Reproduce word for word every line from the one containing "L52Y overlaid on" to the final line of the data below; omit the pictures.

Collection entries
-----
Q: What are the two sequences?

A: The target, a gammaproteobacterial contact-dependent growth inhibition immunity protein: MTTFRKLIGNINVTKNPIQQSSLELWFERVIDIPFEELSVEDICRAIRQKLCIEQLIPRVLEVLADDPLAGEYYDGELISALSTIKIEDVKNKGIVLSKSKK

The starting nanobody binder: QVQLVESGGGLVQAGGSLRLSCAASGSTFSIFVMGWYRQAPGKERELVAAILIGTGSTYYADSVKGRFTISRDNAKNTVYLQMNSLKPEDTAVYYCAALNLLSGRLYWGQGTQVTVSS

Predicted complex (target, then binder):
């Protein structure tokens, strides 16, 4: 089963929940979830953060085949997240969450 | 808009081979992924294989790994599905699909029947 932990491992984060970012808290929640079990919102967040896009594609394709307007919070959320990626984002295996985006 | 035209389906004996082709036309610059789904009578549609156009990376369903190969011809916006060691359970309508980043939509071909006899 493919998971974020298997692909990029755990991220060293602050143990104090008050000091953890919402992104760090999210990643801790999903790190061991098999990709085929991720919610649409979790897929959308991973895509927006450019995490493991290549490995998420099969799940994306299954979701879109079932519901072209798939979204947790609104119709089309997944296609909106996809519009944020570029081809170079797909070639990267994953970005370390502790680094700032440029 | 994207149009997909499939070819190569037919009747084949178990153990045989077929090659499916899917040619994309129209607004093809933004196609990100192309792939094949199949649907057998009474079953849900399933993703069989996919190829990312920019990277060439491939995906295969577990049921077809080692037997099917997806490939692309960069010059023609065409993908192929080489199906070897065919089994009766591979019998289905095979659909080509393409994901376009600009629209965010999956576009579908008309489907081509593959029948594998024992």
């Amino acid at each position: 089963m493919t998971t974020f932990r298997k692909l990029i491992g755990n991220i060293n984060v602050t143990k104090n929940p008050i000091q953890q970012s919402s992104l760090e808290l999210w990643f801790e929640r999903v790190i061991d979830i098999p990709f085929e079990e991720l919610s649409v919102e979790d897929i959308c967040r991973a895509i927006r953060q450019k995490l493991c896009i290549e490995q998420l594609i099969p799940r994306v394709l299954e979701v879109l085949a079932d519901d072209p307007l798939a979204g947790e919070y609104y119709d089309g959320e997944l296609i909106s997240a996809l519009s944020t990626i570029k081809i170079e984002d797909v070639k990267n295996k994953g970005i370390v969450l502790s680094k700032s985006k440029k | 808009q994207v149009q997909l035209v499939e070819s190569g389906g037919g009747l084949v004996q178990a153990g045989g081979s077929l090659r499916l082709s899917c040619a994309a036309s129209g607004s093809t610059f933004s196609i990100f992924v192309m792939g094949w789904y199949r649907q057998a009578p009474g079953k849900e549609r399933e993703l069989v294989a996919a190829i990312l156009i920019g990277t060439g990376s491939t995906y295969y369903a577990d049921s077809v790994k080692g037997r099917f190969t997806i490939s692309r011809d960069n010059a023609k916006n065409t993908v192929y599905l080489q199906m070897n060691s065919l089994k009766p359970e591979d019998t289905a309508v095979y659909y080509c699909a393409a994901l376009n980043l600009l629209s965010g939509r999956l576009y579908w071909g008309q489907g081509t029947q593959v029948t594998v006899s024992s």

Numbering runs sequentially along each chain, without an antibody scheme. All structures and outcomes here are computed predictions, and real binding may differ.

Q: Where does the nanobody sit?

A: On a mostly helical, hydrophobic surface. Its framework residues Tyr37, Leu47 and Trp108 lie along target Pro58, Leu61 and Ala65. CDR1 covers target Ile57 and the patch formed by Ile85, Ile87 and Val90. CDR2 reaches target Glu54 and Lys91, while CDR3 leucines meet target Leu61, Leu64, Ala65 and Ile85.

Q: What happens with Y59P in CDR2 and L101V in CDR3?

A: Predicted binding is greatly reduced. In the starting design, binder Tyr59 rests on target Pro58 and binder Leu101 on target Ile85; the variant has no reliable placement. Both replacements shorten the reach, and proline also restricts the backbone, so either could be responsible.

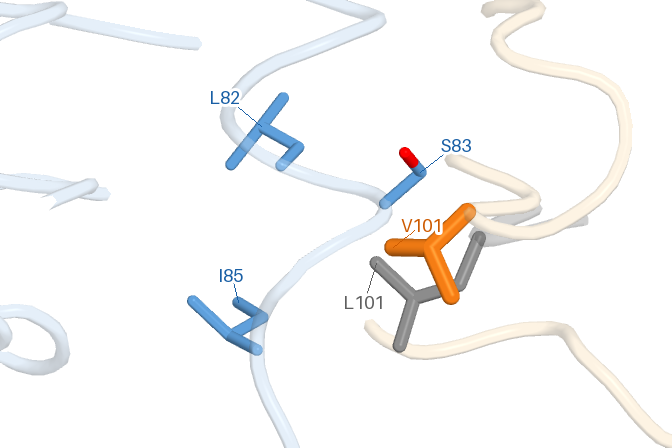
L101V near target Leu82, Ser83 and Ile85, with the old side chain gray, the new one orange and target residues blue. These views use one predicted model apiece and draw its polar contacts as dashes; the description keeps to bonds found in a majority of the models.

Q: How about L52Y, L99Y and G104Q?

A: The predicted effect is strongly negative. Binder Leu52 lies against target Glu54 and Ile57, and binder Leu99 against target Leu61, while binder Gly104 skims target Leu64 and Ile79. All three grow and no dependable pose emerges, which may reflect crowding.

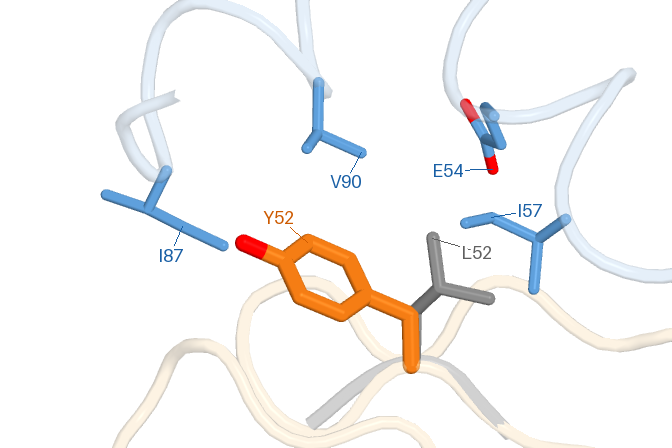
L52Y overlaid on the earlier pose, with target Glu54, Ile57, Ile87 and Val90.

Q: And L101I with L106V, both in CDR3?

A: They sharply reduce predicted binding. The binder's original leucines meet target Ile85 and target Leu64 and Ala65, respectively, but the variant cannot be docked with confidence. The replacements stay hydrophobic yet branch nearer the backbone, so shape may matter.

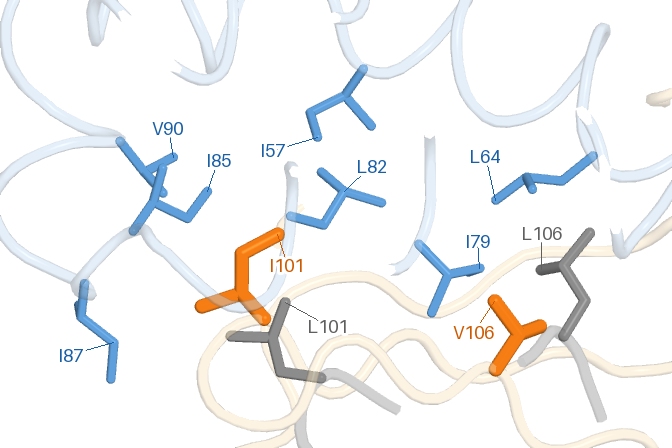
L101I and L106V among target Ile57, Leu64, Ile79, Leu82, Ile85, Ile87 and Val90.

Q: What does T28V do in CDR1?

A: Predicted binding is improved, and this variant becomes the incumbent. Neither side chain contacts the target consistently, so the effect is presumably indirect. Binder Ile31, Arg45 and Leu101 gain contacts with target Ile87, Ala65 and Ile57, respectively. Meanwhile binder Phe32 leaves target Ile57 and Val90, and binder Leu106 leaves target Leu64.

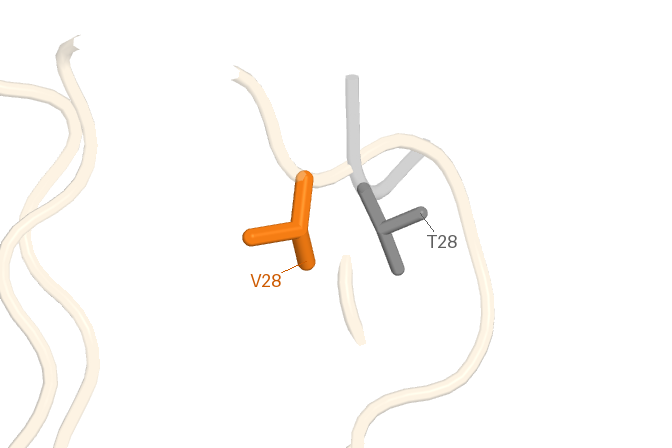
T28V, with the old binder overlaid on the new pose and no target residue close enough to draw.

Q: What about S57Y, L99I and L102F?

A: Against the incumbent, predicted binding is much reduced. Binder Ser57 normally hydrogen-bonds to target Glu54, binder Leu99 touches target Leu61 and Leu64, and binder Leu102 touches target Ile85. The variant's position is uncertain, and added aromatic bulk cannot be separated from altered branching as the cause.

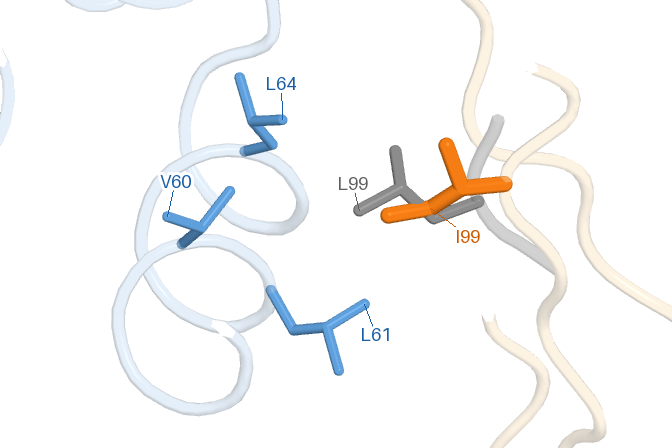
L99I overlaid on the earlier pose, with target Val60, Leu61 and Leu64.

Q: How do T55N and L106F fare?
-----
• RESULT FOR THIS EXERCISE:
L52Y overlaid on the earlier pose, with target Glu54, Ile57, Ile87 and Val90.

Q: And L101I with L106V, both in CDR3?

A: They sharply reduce predicted binding. The binder's original leucines meet target Ile85 and target Leu64 and Ala65, respectively, but the variant cannot be docked with confidence. The replacements stay hydrophobic yet branch nearer the backbone, so shape may matter.

L101I and L106V among target Ile57, Leu64, Ile79, Leu82, Ile85, Ile87 and Val90.

Q: What does T28V do in CDR1?

A: Predicted binding is improved, and this variant becomes the incumbent. Neither side chain contacts the target consistently, so the effect is presumably indirect. Binder Ile31, Arg45 and Leu101 gain contacts with target Ile87, Ala65 and Ile57, respectively. Meanwhile binder Phe32 leaves target Ile57 and Val90, and binder Leu106 leaves target Leu64.

T28V, with the old binder overlaid on the new pose and no target residue close enough to draw.

Q: What about S57Y, L99I and L102F?

A: Against the incumbent, predicted binding is much reduced. Binder Ser57 normally hydrogen-bonds to target Glu54, binder Leu99 touches target Leu61 and Leu64, and binder Leu102 touches target Ile85. The variant's position is uncertain, and added aromatic bulk cannot be separated from altered branching as the cause.

L99I overlaid on the earlier pose, with target Val60, Leu61 and Leu64.

Q: How do T55N and L106F fare?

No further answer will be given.